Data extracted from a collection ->
+-------+

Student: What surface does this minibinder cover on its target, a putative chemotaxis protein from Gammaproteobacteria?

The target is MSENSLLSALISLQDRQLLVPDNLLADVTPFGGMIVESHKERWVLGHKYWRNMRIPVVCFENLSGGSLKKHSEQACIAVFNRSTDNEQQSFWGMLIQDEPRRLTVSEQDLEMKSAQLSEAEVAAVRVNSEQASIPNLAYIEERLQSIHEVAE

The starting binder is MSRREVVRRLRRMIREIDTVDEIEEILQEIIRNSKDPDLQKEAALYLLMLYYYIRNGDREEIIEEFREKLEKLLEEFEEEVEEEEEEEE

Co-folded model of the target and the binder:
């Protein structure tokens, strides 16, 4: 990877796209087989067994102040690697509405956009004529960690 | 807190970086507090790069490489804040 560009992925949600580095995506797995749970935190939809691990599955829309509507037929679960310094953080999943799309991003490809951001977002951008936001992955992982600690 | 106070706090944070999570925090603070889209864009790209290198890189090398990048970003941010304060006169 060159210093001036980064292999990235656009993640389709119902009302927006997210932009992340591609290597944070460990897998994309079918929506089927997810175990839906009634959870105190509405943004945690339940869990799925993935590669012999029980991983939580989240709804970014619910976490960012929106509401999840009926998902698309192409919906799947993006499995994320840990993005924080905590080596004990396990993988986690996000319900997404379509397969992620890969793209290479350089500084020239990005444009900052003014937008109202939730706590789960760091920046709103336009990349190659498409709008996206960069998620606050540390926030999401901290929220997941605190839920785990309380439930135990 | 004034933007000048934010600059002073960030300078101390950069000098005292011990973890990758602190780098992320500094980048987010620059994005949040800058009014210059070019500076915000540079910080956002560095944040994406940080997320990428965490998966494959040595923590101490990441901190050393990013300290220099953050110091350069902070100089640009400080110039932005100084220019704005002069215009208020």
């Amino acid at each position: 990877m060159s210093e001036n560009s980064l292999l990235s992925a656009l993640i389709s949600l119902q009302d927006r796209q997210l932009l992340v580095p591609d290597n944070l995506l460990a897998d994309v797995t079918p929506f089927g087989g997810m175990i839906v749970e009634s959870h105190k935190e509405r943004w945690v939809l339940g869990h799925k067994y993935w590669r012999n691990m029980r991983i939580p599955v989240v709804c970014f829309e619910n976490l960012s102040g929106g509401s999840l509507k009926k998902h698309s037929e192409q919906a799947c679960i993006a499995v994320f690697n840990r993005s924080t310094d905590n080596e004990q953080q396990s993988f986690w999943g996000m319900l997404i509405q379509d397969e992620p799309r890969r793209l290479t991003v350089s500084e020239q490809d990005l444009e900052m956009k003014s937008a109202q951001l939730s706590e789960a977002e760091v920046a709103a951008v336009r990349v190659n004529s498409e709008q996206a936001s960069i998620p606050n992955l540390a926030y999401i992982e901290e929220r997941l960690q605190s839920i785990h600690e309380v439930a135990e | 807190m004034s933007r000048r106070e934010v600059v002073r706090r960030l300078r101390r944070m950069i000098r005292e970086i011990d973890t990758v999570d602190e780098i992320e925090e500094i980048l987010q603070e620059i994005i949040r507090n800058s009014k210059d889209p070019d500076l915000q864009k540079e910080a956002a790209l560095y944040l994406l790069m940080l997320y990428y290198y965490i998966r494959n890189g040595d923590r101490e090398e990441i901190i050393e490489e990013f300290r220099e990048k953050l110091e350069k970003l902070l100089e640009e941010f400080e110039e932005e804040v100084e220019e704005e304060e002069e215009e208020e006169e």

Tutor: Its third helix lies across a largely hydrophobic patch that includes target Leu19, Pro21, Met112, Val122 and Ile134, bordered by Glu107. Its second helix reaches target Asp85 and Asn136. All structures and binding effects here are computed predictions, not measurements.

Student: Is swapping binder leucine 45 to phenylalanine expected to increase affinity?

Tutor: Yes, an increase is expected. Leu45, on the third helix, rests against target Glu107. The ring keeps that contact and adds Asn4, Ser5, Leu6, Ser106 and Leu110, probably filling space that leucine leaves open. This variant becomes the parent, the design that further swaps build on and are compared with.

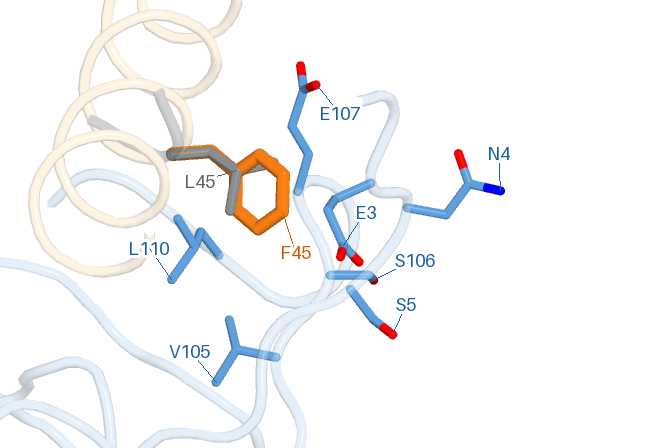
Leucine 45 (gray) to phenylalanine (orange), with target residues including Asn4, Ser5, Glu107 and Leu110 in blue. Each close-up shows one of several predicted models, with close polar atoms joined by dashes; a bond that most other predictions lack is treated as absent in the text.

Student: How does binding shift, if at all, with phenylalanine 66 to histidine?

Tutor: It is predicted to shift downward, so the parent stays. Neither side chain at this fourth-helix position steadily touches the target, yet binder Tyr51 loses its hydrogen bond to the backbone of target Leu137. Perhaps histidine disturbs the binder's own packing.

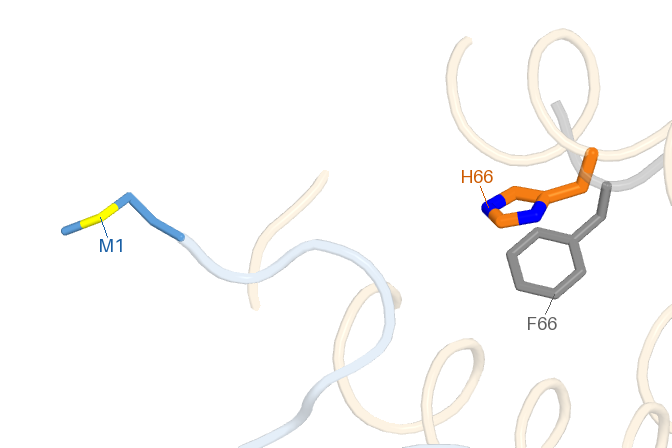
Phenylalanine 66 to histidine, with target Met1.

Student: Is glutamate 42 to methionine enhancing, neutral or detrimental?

+-------+

Only the pictures are to be excluded; all other parts of the records above are to be given exactly.

Student: What surface does this minibinder cover on its target, a putative chemotaxis protein from Gammaproteobacteria?

The target is MSENSLLSALISLQDRQLLVPDNLLADVTPFGGMIVESHKERWVLGHKYWRNMRIPVVCFENLSGGSLKKHSEQACIAVFNRSTDNEQQSFWGMLIQDEPRRLTVSEQDLEMKSAQLSEAEVAAVRVNSEQASIPNLAYIEERLQSIHEVAE

The starting binder is MSRREVVRRLRRMIREIDTVDEIEEILQEIIRNSKDPDLQKEAALYLLMLYYYIRNGDREEIIEEFREKLEKLLEEFEEEVEEEEEEEE

Co-folded model of the target and the binder:
């Protein structure tokens, strides 16, 4: 990877796209087989067994102040690697509405956009004529960690 | 807190970086507090790069490489804040 560009992925949600580095995506797995749970935190939809691990599955829309509507037929679960310094953080999943799309991003490809951001977002951008936001992955992982600690 | 106070706090944070999570925090603070889209864009790209290198890189090398990048970003941010304060006169 060159210093001036980064292999990235656009993640389709119902009302927006997210932009992340591609290597944070460990897998994309079918929506089927997810175990839906009634959870105190509405943004945690339940869990799925993935590669012999029980991983939580989240709804970014619910976490960012929106509401999840009926998902698309192409919906799947993006499995994320840990993005924080905590080596004990396990993988986690996000319900997404379509397969992620890969793209290479350089500084020239990005444009900052003014937008109202939730706590789960760091920046709103336009990349190659498409709008996206960069998620606050540390926030999401901290929220997941605190839920785990309380439930135990 | 004034933007000048934010600059002073960030300078101390950069000098005292011990973890990758602190780098992320500094980048987010620059994005949040800058009014210059070019500076915000540079910080956002560095944040994406940080997320990428965490998966494959040595923590101490990441901190050393990013300290220099953050110091350069902070100089640009400080110039932005100084220019704005002069215009208020």
């Amino acid at each position: 990877m060159s210093e001036n560009s980064l292999l990235s992925a656009l993640i389709s949600l119902q009302d927006r796209q997210l932009l992340v580095p591609d290597n944070l995506l460990a897998d994309v797995t079918p929506f089927g087989g997810m175990i839906v749970e009634s959870h105190k935190e509405r943004w945690v939809l339940g869990h799925k067994y993935w590669r012999n691990m029980r991983i939580p599955v989240v709804c970014f829309e619910n976490l960012s102040g929106g509401s999840l509507k009926k998902h698309s037929e192409q919906a799947c679960i993006a499995v994320f690697n840990r993005s924080t310094d905590n080596e004990q953080q396990s993988f986690w999943g996000m319900l997404i509405q379509d397969e992620p799309r890969r793209l290479t991003v350089s500084e020239q490809d990005l444009e900052m956009k003014s937008a109202q951001l939730s706590e789960a977002e760091v920046a709103a951008v336009r990349v190659n004529s498409e709008q996206a936001s960069i998620p606050n992955l540390a926030y999401i992982e901290e929220r997941l960690q605190s839920i785990h600690e309380v439930a135990e | 807190m004034s933007r000048r106070e934010v600059v002073r706090r960030l300078r101390r944070m950069i000098r005292e970086i011990d973890t990758v999570d602190e780098i992320e925090e500094i980048l987010q603070e620059i994005i949040r507090n800058s009014k210059d889209p070019d500076l915000q864009k540079e910080a956002a790209l560095y944040l994406l790069m940080l997320y990428y290198y965490i998966r494959n890189g040595d923590r101490e090398e990441i901190i050393e490489e990013f300290r220099e990048k953050l110091e350069k970003l902070l100089e640009e941010f400080e110039e932005e804040v100084e220019e704005e304060e002069e215009e208020e006169e």

Tutor: Its third helix lies across a largely hydrophobic patch that includes target Leu19, Pro21, Met112, Val122 and Ile134, bordered by Glu107. Its second helix reaches target Asp85 and Asn136. All structures and binding effects here are computed predictions, not measurements.

Student: Is swapping binder leucine 45 to phenylalanine expected to increase affinity?

Tutor: Yes, an increase is expected. Leu45, on the third helix, rests against target Glu107. The ring keeps that contact and adds Asn4, Ser5, Leu6, Ser106 and Leu110, probably filling space that leucine leaves open. This variant becomes the parent, the design that further swaps build on and are compared with.

Leucine 45 (gray) to phenylalanine (orange), with target residues including Asn4, Ser5, Glu107 and Leu110 in blue. Each close-up shows one of several predicted models, with close polar atoms joined by dashes; a bond that most other predictions lack is treated as absent in the text.

Student: How does binding shift, if at all, with phenylalanine 66 to histidine?

Tutor: It is predicted to shift downward, so the parent stays. Neither side chain at this fourth-helix position steadily touches the target, yet binder Tyr51 loses its hydrogen bond to the backbone of target Leu137. Perhaps histidine disturbs the binder's own packing.

Phenylalanine 66 to histidine, with target Met1.

Student: Is glutamate 42 to methionine enhancing, neutral or detrimental?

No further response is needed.